======== INFORMATION PROVIDED
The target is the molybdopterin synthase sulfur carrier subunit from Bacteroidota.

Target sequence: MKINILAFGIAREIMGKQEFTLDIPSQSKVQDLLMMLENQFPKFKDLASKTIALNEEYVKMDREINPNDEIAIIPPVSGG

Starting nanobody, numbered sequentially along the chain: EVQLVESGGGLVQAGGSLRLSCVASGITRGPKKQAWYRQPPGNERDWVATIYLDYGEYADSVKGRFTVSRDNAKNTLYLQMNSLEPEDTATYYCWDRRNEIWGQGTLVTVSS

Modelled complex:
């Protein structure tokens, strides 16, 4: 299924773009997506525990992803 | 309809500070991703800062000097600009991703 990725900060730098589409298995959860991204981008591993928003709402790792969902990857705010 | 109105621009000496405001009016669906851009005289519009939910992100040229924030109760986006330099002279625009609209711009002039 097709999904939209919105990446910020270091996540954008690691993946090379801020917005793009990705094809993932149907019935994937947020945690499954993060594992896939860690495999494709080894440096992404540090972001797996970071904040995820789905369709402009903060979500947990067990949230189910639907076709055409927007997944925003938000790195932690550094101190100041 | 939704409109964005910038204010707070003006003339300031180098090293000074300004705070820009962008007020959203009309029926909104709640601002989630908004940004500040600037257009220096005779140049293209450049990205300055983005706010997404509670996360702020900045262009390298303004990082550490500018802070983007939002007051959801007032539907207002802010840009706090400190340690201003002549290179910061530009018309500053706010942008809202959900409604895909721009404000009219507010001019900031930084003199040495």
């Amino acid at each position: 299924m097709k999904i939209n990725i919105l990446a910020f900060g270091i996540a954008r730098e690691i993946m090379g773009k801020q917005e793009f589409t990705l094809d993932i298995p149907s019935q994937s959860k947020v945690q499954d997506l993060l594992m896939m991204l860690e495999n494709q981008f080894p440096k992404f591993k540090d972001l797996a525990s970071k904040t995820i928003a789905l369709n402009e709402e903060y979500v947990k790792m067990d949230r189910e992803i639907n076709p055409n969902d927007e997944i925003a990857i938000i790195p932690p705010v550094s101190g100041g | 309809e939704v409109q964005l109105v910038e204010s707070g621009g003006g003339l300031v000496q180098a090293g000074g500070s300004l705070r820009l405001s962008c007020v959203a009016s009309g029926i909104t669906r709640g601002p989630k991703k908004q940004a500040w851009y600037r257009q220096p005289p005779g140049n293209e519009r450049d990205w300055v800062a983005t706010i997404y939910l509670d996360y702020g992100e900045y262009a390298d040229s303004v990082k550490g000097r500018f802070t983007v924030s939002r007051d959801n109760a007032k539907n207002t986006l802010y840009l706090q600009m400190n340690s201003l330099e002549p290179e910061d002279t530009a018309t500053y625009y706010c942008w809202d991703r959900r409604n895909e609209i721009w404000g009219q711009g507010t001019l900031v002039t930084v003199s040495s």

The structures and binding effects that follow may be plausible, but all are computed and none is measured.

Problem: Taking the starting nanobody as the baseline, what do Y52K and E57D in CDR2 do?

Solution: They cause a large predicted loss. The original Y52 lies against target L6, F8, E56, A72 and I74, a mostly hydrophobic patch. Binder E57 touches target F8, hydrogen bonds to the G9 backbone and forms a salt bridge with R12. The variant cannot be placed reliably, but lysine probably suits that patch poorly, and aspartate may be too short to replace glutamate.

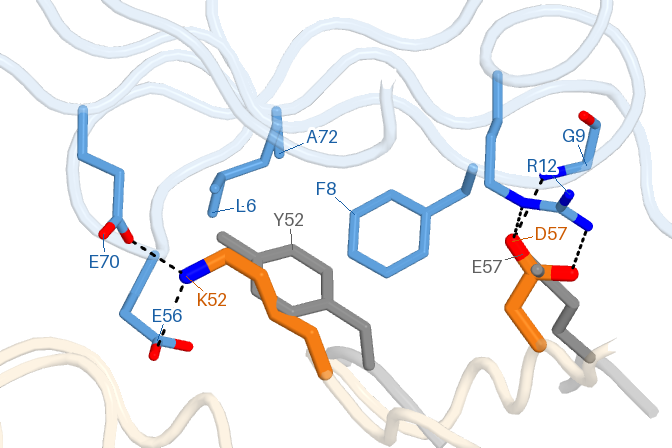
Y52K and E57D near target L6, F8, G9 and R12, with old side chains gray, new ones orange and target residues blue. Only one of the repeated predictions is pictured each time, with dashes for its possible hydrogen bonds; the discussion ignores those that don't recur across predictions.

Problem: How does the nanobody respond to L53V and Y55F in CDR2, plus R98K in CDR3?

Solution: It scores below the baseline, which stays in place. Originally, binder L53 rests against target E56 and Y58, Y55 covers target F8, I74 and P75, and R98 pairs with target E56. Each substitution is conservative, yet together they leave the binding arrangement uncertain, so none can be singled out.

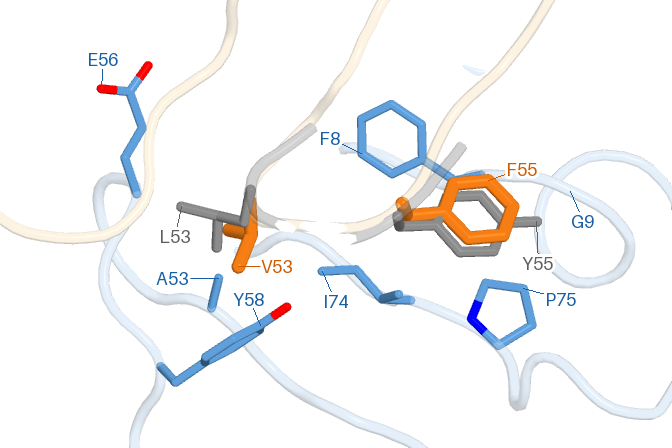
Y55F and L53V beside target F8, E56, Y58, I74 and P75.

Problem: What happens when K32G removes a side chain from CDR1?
================
REQUIRED ACTION -> Please set down each line of the listing above word for word, skipping any pictures.

WORKED SOLUTION ->
The target is the molybdopterin synthase sulfur carrier subunit from Bacteroidota.

Target sequence: MKINILAFGIAREIMGKQEFTLDIPSQSKVQDLLMMLENQFPKFKDLASKTIALNEEYVKMDREINPNDEIAIIPPVSGG

Starting nanobody, numbered sequentially along the chain: EVQLVESGGGLVQAGGSLRLSCVASGITRGPKKQAWYRQPPGNERDWVATIYLDYGEYADSVKGRFTVSRDNAKNTLYLQMNSLEPEDTATYYCWDRRNEIWGQGTLVTVSS

Modelled complex:
């Protein structure tokens, strides 16, 4: 299924773009997506525990992803 | 309809500070991703800062000097600009991703 990725900060730098589409298995959860991204981008591993928003709402790792969902990857705010 | 109105621009000496405001009016669906851009005289519009939910992100040229924030109760986006330099002279625009609209711009002039 097709999904939209919105990446910020270091996540954008690691993946090379801020917005793009990705094809993932149907019935994937947020945690499954993060594992896939860690495999494709080894440096992404540090972001797996970071904040995820789905369709402009903060979500947990067990949230189910639907076709055409927007997944925003938000790195932690550094101190100041 | 939704409109964005910038204010707070003006003339300031180098090293000074300004705070820009962008007020959203009309029926909104709640601002989630908004940004500040600037257009220096005779140049293209450049990205300055983005706010997404509670996360702020900045262009390298303004990082550490500018802070983007939002007051959801007032539907207002802010840009706090400190340690201003002549290179910061530009018309500053706010942008809202959900409604895909721009404000009219507010001019900031930084003199040495």
């Amino acid at each position: 299924m097709k999904i939209n990725i919105l990446a910020f900060g270091i996540a954008r730098e690691i993946m090379g773009k801020q917005e793009f589409t990705l094809d993932i298995p149907s019935q994937s959860k947020v945690q499954d997506l993060l594992m896939m991204l860690e495999n494709q981008f080894p440096k992404f591993k540090d972001l797996a525990s970071k904040t995820i928003a789905l369709n402009e709402e903060y979500v947990k790792m067990d949230r189910e992803i639907n076709p055409n969902d927007e997944i925003a990857i938000i790195p932690p705010v550094s101190g100041g | 309809e939704v409109q964005l109105v910038e204010s707070g621009g003006g003339l300031v000496q180098a090293g000074g500070s300004l705070r820009l405001s962008c007020v959203a009016s009309g029926i909104t669906r709640g601002p989630k991703k908004q940004a500040w851009y600037r257009q220096p005289p005779g140049n293209e519009r450049d990205w300055v800062a983005t706010i997404y939910l509670d996360y702020g992100e900045y262009a390298d040229s303004v990082k550490g000097r500018f802070t983007v924030s939002r007051d959801n109760a007032k539907n207002t986006l802010y840009l706090q600009m400190n340690s201003l330099e002549p290179e910061d002279t530009a018309t500053y625009y706010c942008w809202d991703r959900r409604n895909e609209i721009w404000g009219q711009g507010t001019l900031v002039t930084v003199s040495s």

The structures and binding effects that follow may be plausible, but all are computed and none is measured.

Problem: Taking the starting nanobody as the baseline, what do Y52K and E57D in CDR2 do?

Solution: They cause a large predicted loss. The original Y52 lies against target L6, F8, E56, A72 and I74, a mostly hydrophobic patch. Binder E57 touches target F8, hydrogen bonds to the G9 backbone and forms a salt bridge with R12. The variant cannot be placed reliably, but lysine probably suits that patch poorly, and aspartate may be too short to replace glutamate.

Y52K and E57D near target L6, F8, G9 and R12, with old side chains gray, new ones orange and target residues blue. Only one of the repeated predictions is pictured each time, with dashes for its possible hydrogen bonds; the discussion ignores those that don't recur across predictions.

Problem: How does the nanobody respond to L53V and Y55F in CDR2, plus R98K in CDR3?

Solution: It scores below the baseline, which stays in place. Originally, binder L53 rests against target E56 and Y58, Y55 covers target F8, I74 and P75, and R98 pairs with target E56. Each substitution is conservative, yet together they leave the binding arrangement uncertain, so none can be singled out.

Y55F and L53V beside target F8, E56, Y58, I74 and P75.

Problem: What happens when K32G removes a side chain from CDR1?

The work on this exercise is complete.